[INPUT DATA Boundary: Start]
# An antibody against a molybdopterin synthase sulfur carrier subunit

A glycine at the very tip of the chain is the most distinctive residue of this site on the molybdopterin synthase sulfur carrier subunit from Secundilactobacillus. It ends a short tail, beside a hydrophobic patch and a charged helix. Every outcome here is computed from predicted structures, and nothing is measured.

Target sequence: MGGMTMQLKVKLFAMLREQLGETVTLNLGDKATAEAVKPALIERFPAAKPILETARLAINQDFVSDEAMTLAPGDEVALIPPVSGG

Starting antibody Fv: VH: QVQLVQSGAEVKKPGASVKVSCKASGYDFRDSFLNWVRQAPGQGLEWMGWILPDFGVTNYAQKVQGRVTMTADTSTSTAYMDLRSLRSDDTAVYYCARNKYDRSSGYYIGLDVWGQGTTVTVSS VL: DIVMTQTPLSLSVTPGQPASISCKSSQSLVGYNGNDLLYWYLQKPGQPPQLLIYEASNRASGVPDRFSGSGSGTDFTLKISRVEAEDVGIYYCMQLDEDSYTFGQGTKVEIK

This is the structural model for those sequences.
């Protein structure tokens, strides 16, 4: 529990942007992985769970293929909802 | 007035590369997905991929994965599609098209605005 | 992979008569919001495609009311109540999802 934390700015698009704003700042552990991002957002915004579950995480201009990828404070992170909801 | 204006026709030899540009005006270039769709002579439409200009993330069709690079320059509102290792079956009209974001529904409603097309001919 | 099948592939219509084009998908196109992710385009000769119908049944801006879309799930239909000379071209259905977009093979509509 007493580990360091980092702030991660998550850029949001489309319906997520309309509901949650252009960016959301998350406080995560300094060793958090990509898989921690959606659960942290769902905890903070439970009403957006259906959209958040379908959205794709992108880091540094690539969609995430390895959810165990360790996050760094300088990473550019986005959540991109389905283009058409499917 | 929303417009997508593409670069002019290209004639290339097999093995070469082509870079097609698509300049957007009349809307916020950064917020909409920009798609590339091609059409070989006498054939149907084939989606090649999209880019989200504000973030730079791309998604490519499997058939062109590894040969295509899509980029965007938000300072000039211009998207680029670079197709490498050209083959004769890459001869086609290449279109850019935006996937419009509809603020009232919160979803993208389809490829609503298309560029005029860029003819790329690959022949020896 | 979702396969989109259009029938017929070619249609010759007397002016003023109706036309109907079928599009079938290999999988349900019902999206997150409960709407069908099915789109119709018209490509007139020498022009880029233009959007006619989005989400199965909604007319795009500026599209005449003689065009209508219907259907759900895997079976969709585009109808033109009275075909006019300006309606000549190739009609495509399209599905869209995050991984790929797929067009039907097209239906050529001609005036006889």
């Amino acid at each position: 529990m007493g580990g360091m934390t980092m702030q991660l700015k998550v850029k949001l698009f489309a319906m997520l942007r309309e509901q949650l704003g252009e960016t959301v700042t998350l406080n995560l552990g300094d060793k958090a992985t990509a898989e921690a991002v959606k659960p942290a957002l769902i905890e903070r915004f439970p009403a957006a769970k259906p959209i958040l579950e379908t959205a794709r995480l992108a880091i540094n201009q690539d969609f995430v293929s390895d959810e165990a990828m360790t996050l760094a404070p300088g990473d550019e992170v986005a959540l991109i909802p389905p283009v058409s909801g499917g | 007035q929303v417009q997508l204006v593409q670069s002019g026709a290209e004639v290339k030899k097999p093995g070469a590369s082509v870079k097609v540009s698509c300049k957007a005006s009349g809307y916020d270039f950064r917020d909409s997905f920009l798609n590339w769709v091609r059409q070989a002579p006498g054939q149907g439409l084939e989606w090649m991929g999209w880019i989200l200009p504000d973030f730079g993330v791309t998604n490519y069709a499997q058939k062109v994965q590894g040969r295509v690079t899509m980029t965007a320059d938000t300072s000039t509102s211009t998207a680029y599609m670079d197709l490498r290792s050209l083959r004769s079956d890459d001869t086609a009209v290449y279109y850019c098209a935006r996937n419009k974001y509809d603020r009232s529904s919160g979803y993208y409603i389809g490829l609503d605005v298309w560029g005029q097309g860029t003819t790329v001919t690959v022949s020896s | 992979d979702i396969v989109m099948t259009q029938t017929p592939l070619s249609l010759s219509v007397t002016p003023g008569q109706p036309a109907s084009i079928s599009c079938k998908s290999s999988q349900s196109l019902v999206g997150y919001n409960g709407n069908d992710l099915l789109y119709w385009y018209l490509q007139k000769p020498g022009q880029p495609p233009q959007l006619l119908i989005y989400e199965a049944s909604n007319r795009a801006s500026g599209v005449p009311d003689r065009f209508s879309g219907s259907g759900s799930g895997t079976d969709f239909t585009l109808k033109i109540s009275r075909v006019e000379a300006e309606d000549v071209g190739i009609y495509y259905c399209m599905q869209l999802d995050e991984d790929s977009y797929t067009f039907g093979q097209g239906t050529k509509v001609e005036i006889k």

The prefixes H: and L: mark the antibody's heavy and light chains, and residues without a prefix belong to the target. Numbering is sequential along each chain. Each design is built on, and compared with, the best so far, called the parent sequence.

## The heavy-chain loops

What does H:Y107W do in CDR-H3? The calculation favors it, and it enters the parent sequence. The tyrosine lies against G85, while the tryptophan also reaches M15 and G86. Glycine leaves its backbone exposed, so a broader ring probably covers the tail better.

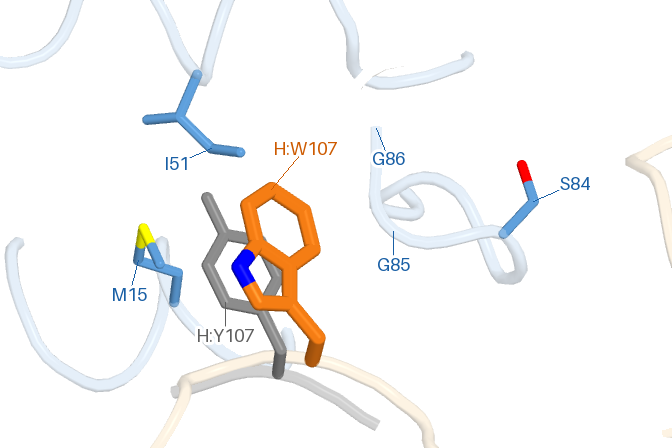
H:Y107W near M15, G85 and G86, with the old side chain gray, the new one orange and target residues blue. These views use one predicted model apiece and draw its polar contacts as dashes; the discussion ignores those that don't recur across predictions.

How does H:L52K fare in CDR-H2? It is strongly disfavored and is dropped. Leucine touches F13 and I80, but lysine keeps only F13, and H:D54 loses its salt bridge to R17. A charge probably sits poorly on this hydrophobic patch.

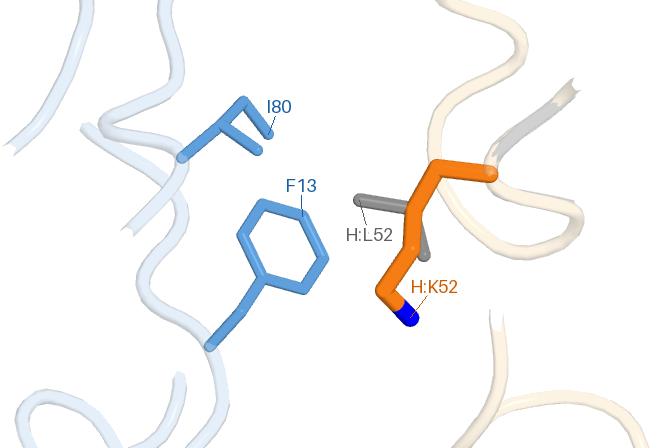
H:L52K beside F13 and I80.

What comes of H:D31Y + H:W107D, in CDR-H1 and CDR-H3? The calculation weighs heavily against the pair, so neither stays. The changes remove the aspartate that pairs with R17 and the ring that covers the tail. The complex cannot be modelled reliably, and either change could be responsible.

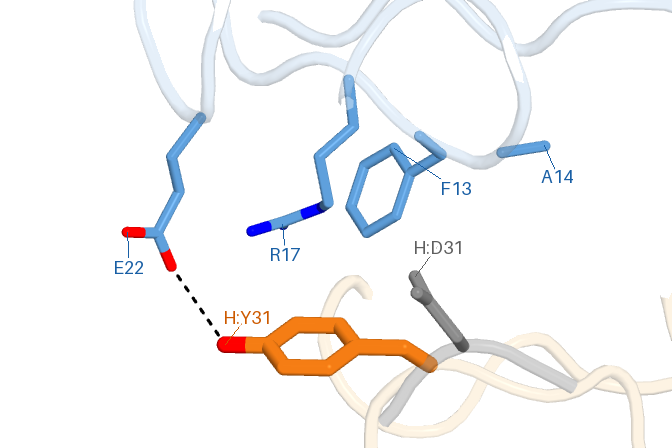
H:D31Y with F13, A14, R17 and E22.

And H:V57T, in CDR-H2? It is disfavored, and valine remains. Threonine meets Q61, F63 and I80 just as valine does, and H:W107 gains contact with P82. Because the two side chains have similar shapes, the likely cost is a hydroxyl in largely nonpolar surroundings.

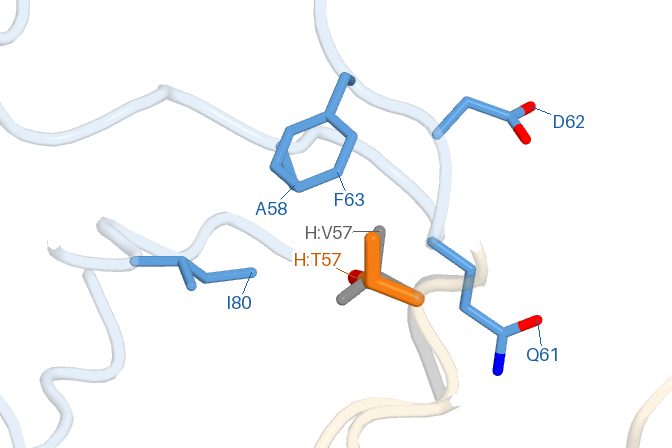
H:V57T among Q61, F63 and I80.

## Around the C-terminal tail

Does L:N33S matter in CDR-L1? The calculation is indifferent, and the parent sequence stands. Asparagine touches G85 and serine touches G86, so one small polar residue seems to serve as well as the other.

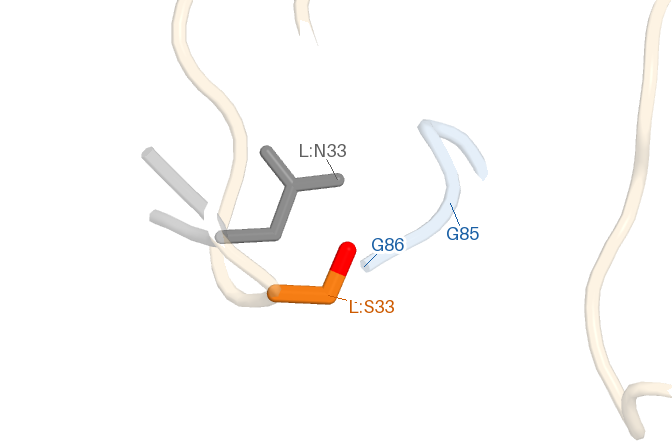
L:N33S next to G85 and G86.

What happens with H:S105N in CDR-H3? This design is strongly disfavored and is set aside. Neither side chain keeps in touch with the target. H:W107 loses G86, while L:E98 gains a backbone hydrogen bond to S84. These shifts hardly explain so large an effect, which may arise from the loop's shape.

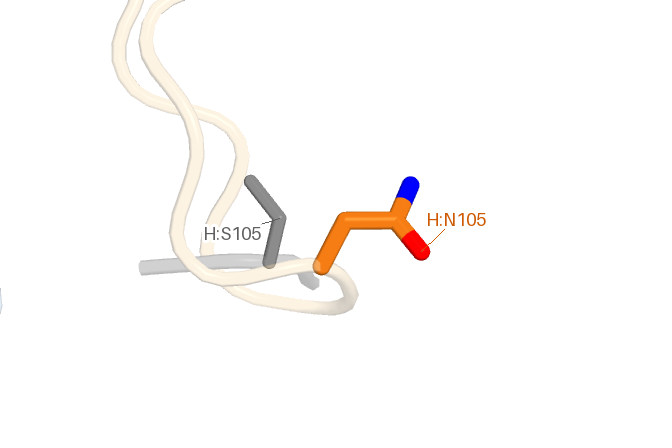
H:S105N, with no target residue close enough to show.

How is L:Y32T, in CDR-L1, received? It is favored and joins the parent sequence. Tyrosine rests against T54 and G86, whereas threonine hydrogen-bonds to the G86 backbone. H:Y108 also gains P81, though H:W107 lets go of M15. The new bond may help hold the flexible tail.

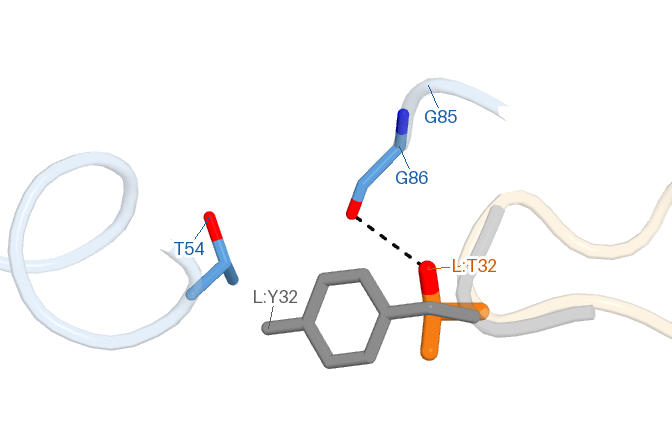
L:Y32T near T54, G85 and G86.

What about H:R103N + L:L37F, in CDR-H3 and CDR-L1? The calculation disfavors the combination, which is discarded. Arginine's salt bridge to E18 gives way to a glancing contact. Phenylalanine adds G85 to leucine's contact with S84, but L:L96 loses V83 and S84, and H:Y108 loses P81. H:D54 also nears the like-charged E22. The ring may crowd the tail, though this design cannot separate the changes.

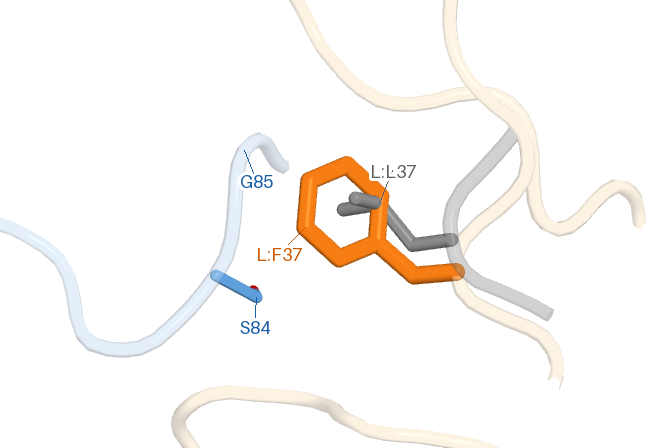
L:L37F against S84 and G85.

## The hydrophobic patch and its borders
[INPUT DATA Boundary: End]
*WHAT IS BEING ASKED*
Copy exactly the material above from the line with "H:L52K beside F13 and I80." to the line with "H:D31Y with F13, A14, R17 and E22.", ends included, and nothing else. Leave out any picture.

*ANSWER SPACE*
H:L52K beside F13 and I80.

What comes of H:D31Y + H:W107D, in CDR-H1 and CDR-H3? The calculation weighs heavily against the pair, so neither stays. The changes remove the aspartate that pairs with R17 and the ring that covers the tail. The complex cannot be modelled reliably, and either change could be responsible.

H:D31Y with F13, A14, R17 and E22.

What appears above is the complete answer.